** WHAT YOU SHOULD DO **
Leaving out the pictures, write the following records exactly as they read.
(RECORDS Opens)
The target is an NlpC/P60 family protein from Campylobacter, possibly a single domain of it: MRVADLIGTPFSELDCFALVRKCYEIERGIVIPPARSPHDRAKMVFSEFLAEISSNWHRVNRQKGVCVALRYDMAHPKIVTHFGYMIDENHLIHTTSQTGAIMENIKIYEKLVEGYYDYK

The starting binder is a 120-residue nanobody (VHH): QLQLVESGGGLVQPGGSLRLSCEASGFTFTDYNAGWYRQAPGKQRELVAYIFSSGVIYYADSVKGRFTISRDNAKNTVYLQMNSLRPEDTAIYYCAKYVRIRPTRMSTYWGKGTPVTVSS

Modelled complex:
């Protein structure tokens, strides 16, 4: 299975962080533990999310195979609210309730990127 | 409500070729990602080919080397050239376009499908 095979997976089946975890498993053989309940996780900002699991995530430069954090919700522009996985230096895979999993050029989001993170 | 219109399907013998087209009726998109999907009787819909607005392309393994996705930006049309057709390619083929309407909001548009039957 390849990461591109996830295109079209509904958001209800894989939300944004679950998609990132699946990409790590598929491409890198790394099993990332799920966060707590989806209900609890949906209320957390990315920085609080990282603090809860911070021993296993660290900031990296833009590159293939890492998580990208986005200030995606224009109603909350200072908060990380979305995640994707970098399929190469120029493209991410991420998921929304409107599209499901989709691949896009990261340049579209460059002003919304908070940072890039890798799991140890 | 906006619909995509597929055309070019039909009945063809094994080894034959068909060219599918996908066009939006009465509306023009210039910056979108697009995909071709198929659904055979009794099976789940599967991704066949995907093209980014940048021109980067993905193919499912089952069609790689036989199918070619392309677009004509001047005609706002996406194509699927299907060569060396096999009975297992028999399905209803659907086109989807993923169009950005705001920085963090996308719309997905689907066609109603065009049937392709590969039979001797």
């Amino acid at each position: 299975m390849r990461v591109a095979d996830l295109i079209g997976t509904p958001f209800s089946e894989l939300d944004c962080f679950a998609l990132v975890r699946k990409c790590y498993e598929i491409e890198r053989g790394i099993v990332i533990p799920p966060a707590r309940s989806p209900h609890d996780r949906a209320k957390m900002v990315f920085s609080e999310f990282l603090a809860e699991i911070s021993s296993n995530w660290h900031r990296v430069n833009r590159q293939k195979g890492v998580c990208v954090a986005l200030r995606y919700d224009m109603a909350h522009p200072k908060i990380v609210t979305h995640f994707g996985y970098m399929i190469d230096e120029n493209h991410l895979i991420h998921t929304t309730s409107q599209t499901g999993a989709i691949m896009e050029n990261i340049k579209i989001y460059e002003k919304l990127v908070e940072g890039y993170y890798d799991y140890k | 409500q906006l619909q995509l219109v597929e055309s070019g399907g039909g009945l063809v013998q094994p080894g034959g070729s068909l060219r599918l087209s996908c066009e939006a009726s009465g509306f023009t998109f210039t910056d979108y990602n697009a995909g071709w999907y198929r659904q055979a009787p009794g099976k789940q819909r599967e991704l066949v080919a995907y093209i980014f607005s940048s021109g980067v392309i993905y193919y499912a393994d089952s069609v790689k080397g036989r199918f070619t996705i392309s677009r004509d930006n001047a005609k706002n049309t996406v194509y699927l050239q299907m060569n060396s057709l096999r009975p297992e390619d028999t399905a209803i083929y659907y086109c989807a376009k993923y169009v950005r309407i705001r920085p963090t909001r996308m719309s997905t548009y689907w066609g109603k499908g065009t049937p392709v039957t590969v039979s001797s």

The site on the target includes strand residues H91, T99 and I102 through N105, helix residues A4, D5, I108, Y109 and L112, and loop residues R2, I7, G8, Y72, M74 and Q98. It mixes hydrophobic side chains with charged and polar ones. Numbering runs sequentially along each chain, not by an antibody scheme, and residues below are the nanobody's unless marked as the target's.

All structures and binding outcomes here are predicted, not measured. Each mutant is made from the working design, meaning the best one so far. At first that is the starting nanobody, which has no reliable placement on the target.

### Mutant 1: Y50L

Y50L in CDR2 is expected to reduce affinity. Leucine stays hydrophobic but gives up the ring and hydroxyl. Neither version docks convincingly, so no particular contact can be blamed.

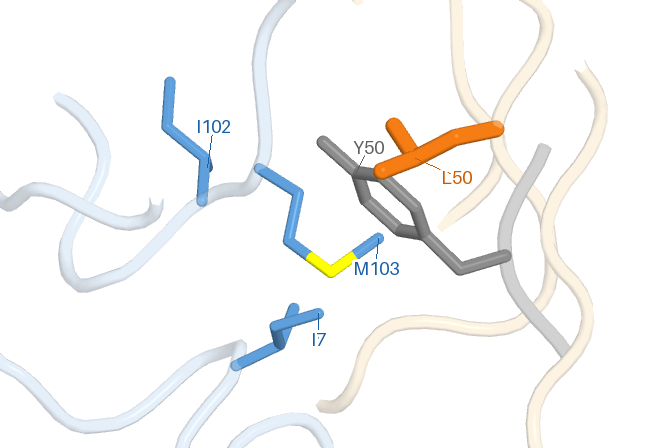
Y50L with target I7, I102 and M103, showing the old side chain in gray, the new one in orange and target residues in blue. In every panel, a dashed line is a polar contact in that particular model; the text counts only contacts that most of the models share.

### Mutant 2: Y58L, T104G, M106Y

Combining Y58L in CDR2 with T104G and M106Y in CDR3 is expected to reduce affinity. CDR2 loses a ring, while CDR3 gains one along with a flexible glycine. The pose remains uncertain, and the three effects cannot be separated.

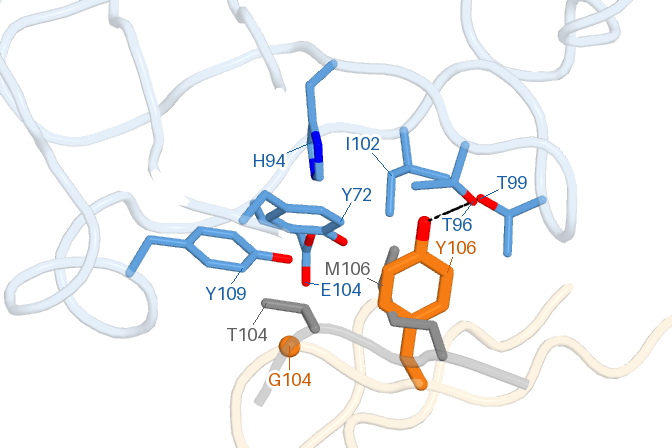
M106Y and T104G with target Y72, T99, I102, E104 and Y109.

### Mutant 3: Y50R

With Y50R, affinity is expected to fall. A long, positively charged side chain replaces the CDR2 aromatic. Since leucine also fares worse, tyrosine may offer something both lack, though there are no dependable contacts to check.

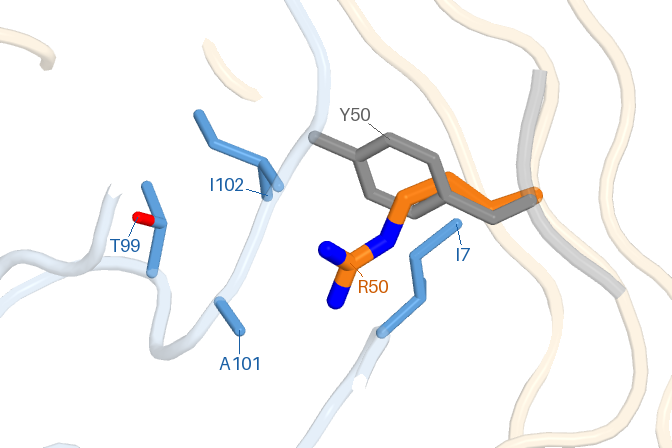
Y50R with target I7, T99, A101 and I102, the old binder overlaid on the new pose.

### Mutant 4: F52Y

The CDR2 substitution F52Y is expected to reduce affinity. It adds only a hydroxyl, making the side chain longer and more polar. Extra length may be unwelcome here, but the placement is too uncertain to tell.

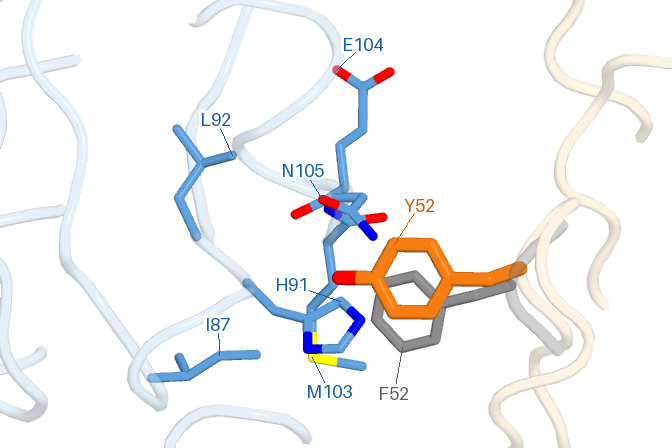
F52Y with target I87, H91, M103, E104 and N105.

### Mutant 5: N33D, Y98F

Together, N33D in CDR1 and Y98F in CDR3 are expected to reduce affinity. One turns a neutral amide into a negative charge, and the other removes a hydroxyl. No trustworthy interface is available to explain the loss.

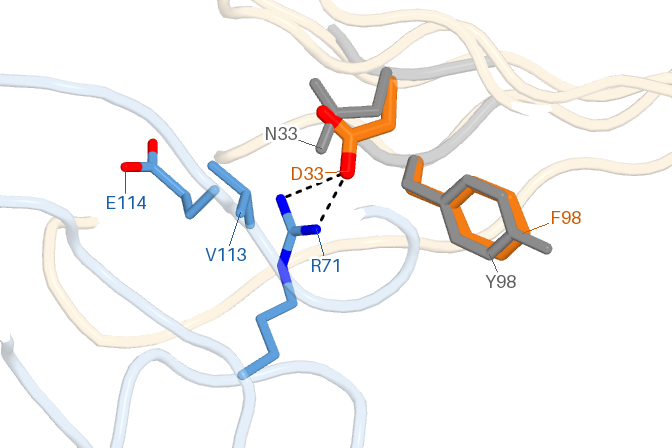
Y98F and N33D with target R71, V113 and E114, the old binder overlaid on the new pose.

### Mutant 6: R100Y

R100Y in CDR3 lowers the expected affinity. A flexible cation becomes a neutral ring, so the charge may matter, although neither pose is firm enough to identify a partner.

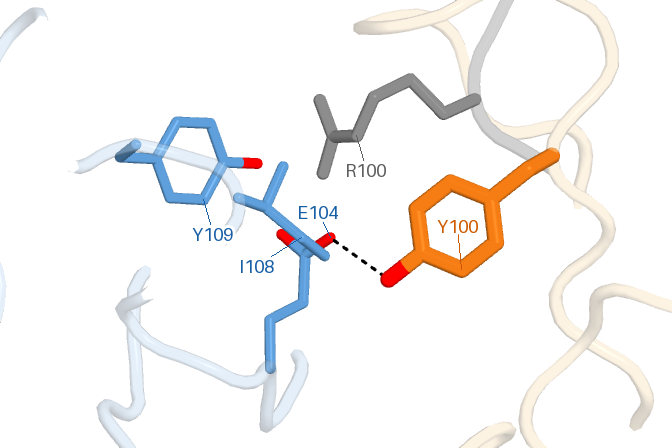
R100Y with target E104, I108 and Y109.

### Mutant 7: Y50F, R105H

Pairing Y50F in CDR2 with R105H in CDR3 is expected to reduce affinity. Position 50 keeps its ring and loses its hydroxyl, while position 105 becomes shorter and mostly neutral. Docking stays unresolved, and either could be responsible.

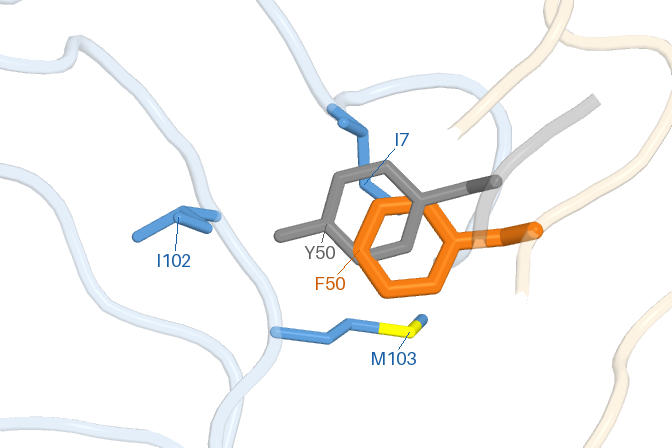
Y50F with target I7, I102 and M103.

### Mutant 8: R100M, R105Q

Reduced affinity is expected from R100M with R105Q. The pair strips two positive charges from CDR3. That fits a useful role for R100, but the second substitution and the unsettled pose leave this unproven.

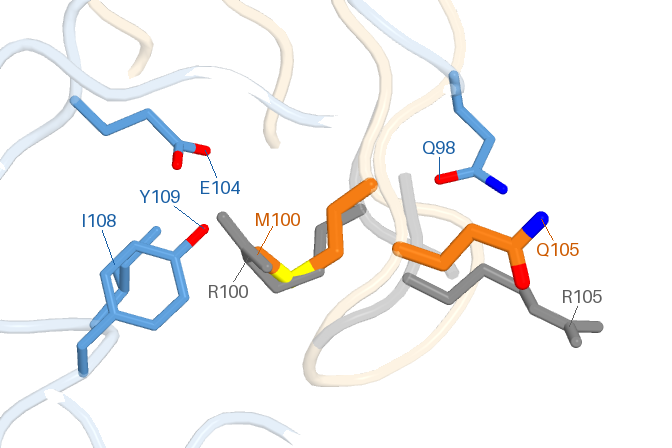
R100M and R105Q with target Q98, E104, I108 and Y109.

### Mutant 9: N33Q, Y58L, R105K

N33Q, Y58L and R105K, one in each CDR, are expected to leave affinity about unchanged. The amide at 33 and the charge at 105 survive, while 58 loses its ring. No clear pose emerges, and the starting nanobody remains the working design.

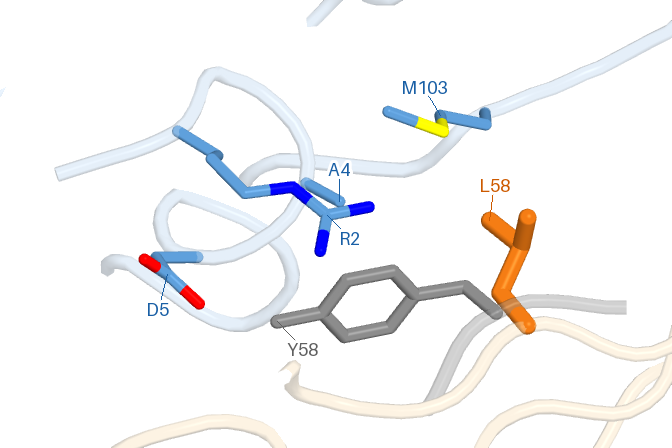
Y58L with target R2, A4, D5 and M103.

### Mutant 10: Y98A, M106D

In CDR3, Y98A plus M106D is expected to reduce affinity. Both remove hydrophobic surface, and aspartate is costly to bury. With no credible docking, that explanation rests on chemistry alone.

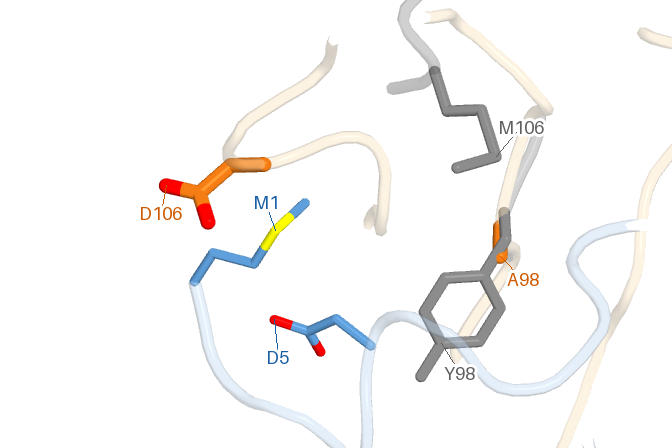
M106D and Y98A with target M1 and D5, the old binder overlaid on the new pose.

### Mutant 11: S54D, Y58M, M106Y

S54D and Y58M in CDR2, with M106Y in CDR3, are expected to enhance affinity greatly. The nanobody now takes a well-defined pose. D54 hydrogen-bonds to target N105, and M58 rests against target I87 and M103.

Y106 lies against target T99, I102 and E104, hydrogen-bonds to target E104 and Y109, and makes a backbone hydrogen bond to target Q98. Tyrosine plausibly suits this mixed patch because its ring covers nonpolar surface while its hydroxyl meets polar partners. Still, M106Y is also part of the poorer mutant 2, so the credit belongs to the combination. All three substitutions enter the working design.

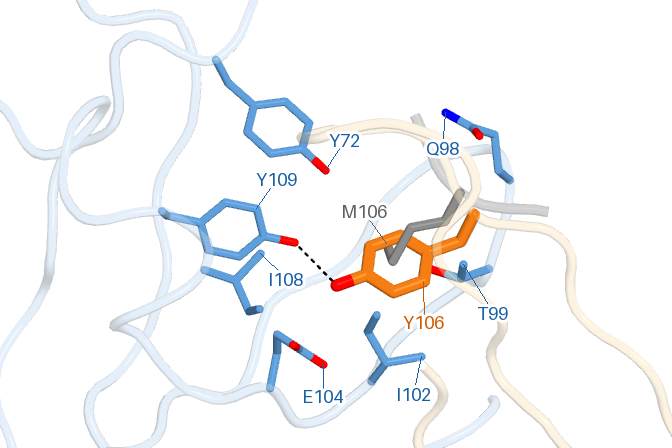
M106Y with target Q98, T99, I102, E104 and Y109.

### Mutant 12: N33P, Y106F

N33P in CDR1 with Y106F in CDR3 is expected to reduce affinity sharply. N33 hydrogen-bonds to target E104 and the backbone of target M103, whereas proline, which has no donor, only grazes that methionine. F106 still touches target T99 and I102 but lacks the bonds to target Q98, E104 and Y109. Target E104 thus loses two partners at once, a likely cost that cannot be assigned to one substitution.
(RECORDS Closes)
** WRITTEN SOLUTION **
The target is an NlpC/P60 family protein from Campylobacter, possibly a single domain of it: MRVADLIGTPFSELDCFALVRKCYEIERGIVIPPARSPHDRAKMVFSEFLAEISSNWHRVNRQKGVCVALRYDMAHPKIVTHFGYMIDENHLIHTTSQTGAIMENIKIYEKLVEGYYDYK

The starting binder is a 120-residue nanobody (VHH): QLQLVESGGGLVQPGGSLRLSCEASGFTFTDYNAGWYRQAPGKQRELVAYIFSSGVIYYADSVKGRFTISRDNAKNTVYLQMNSLRPEDTAIYYCAKYVRIRPTRMSTYWGKGTPVTVSS

Modelled complex:
């Protein structure tokens, strides 16, 4: 299975962080533990999310195979609210309730990127 | 409500070729990602080919080397050239376009499908 095979997976089946975890498993053989309940996780900002699991995530430069954090919700522009996985230096895979999993050029989001993170 | 219109399907013998087209009726998109999907009787819909607005392309393994996705930006049309057709390619083929309407909001548009039957 390849990461591109996830295109079209509904958001209800894989939300944004679950998609990132699946990409790590598929491409890198790394099993990332799920966060707590989806209900609890949906209320957390990315920085609080990282603090809860911070021993296993660290900031990296833009590159293939890492998580990208986005200030995606224009109603909350200072908060990380979305995640994707970098399929190469120029493209991410991420998921929304409107599209499901989709691949896009990261340049579209460059002003919304908070940072890039890798799991140890 | 906006619909995509597929055309070019039909009945063809094994080894034959068909060219599918996908066009939006009465509306023009210039910056979108697009995909071709198929659904055979009794099976789940599967991704066949995907093209980014940048021109980067993905193919499912089952069609790689036989199918070619392309677009004509001047005609706002996406194509699927299907060569060396096999009975297992028999399905209803659907086109989807993923169009950005705001920085963090996308719309997905689907066609109603065009049937392709590969039979001797």
């Amino acid at each position: 299975m390849r990461v591109a095979d996830l295109i079209g997976t509904p958001f209800s089946e894989l939300d944004c962080f679950a998609l990132v975890r699946k990409c790590y498993e598929i491409e890198r053989g790394i099993v990332i533990p799920p966060a707590r309940s989806p209900h609890d996780r949906a209320k957390m900002v990315f920085s609080e999310f990282l603090a809860e699991i911070s021993s296993n995530w660290h900031r990296v430069n833009r590159q293939k195979g890492v998580c990208v954090a986005l200030r995606y919700d224009m109603a909350h522009p200072k908060i990380v609210t979305h995640f994707g996985y970098m399929i190469d230096e120029n493209h991410l895979i991420h998921t929304t309730s409107q599209t499901g999993a989709i691949m896009e050029n990261i340049k579209i989001y460059e002003k919304l990127v908070e940072g890039y993170y890798d799991y140890k | 409500q906006l619909q995509l219109v597929e055309s070019g399907g039909g009945l063809v013998q094994p080894g034959g070729s068909l060219r599918l087209s996908c066009e939006a009726s009465g509306f023009t998109f210039t910056d979108y990602n697009a995909g071709w999907y198929r659904q055979a009787p009794g099976k789940q819909r599967e991704l066949v080919a995907y093209i980014f607005s940048s021109g980067v392309i993905y193919y499912a393994d089952s069609v790689k080397g036989r199918f070619t996705i392309s677009r004509d930006n001047a005609k706002n049309t996406v194509y699927l050239q299907m060569n060396s057709l096999r009975p297992e390619d028999t399905a209803i083929y659907y086109c989807a376009k993923y169009v950005r309407i705001r920085p963090t909001r996308m719309s997905t548009y689907w066609g109603k499908g065009t049937p392709v039957t590969v039979s001797s």

The site on the target includes strand residues H91, T99 and I102 through N105, helix residues A4, D5, I108, Y109 and L112, and loop residues R2, I7, G8, Y72, M74 and Q98. It mixes hydrophobic side chains with charged and polar ones. Numbering runs sequentially along each chain, not by an antibody scheme, and residues below are the nanobody's unless marked as the target's.

All structures and binding outcomes here are predicted, not measured. Each mutant is made from the working design, meaning the best one so far. At first that is the starting nanobody, which has no reliable placement on the target.

### Mutant 1: Y50L

Y50L in CDR2 is expected to reduce affinity. Leucine stays hydrophobic but gives up the ring and hydroxyl. Neither version docks convincingly, so no particular contact can be blamed.

Y50L with target I7, I102 and M103, showing the old side chain in gray, the new one in orange and target residues in blue. In every panel, a dashed line is a polar contact in that particular model; the text counts only contacts that most of the models share.

### Mutant 2: Y58L, T104G, M106Y

Combining Y58L in CDR2 with T104G and M106Y in CDR3 is expected to reduce affinity. CDR2 loses a ring, while CDR3 gains one along with a flexible glycine. The pose remains uncertain, and the three effects cannot be separated.

M106Y and T104G with target Y72, T99, I102, E104 and Y109.

### Mutant 3: Y50R

With Y50R, affinity is expected to fall. A long, positively charged side chain replaces the CDR2 aromatic. Since leucine also fares worse, tyrosine may offer something both lack, though there are no dependable contacts to check.

Y50R with target I7, T99, A101 and I102, the old binder overlaid on the new pose.

### Mutant 4: F52Y

The CDR2 substitution F52Y is expected to reduce affinity. It adds only a hydroxyl, making the side chain longer and more polar. Extra length may be unwelcome here, but the placement is too uncertain to tell.

F52Y with target I87, H91, M103, E104 and N105.

### Mutant 5: N33D, Y98F

Together, N33D in CDR1 and Y98F in CDR3 are expected to reduce affinity. One turns a neutral amide into a negative charge, and the other removes a hydroxyl. No trustworthy interface is available to explain the loss.

Y98F and N33D with target R71, V113 and E114, the old binder overlaid on the new pose.

### Mutant 6: R100Y

R100Y in CDR3 lowers the expected affinity. A flexible cation becomes a neutral ring, so the charge may matter, although neither pose is firm enough to identify a partner.

R100Y with target E104, I108 and Y109.

### Mutant 7: Y50F, R105H

Pairing Y50F in CDR2 with R105H in CDR3 is expected to reduce affinity. Position 50 keeps its ring and loses its hydroxyl, while position 105 becomes shorter and mostly neutral. Docking stays unresolved, and either could be responsible.

Y50F with target I7, I102 and M103.

### Mutant 8: R100M, R105Q

Reduced affinity is expected from R100M with R105Q. The pair strips two positive charges from CDR3. That fits a useful role for R100, but the second substitution and the unsettled pose leave this unproven.

R100M and R105Q with target Q98, E104, I108 and Y109.

### Mutant 9: N33Q, Y58L, R105K

N33Q, Y58L and R105K, one in each CDR, are expected to leave affinity about unchanged. The amide at 33 and the charge at 105 survive, while 58 loses its ring. No clear pose emerges, and the starting nanobody remains the working design.

Y58L with target R2, A4, D5 and M103.

### Mutant 10: Y98A, M106D

In CDR3, Y98A plus M106D is expected to reduce affinity. Both remove hydrophobic surface, and aspartate is costly to bury. With no credible docking, that explanation rests on chemistry alone.

M106D and Y98A with target M1 and D5, the old binder overlaid on the new pose.

### Mutant 11: S54D, Y58M, M106Y

S54D and Y58M in CDR2, with M106Y in CDR3, are expected to enhance affinity greatly. The nanobody now takes a well-defined pose. D54 hydrogen-bonds to target N105, and M58 rests against target I87 and M103.

Y106 lies against target T99, I102 and E104, hydrogen-bonds to target E104 and Y109, and makes a backbone hydrogen bond to target Q98. Tyrosine plausibly suits this mixed patch because its ring covers nonpolar surface while its hydroxyl meets polar partners. Still, M106Y is also part of the poorer mutant 2, so the credit belongs to the combination. All three substitutions enter the working design.

M106Y with target Q98, T99, I102, E104 and Y109.

### Mutant 12: N33P, Y106F

N33P in CDR1 with Y106F in CDR3 is expected to reduce affinity sharply. N33 hydrogen-bonds to target E104 and the backbone of target M103, whereas proline, which has no donor, only grazes that methionine. F106 still touches target T99 and I102 but lacks the bonds to target Q98, E104 and Y109. Target E104 thus loses two partners at once, a likely cost that cannot be assigned to one substitution.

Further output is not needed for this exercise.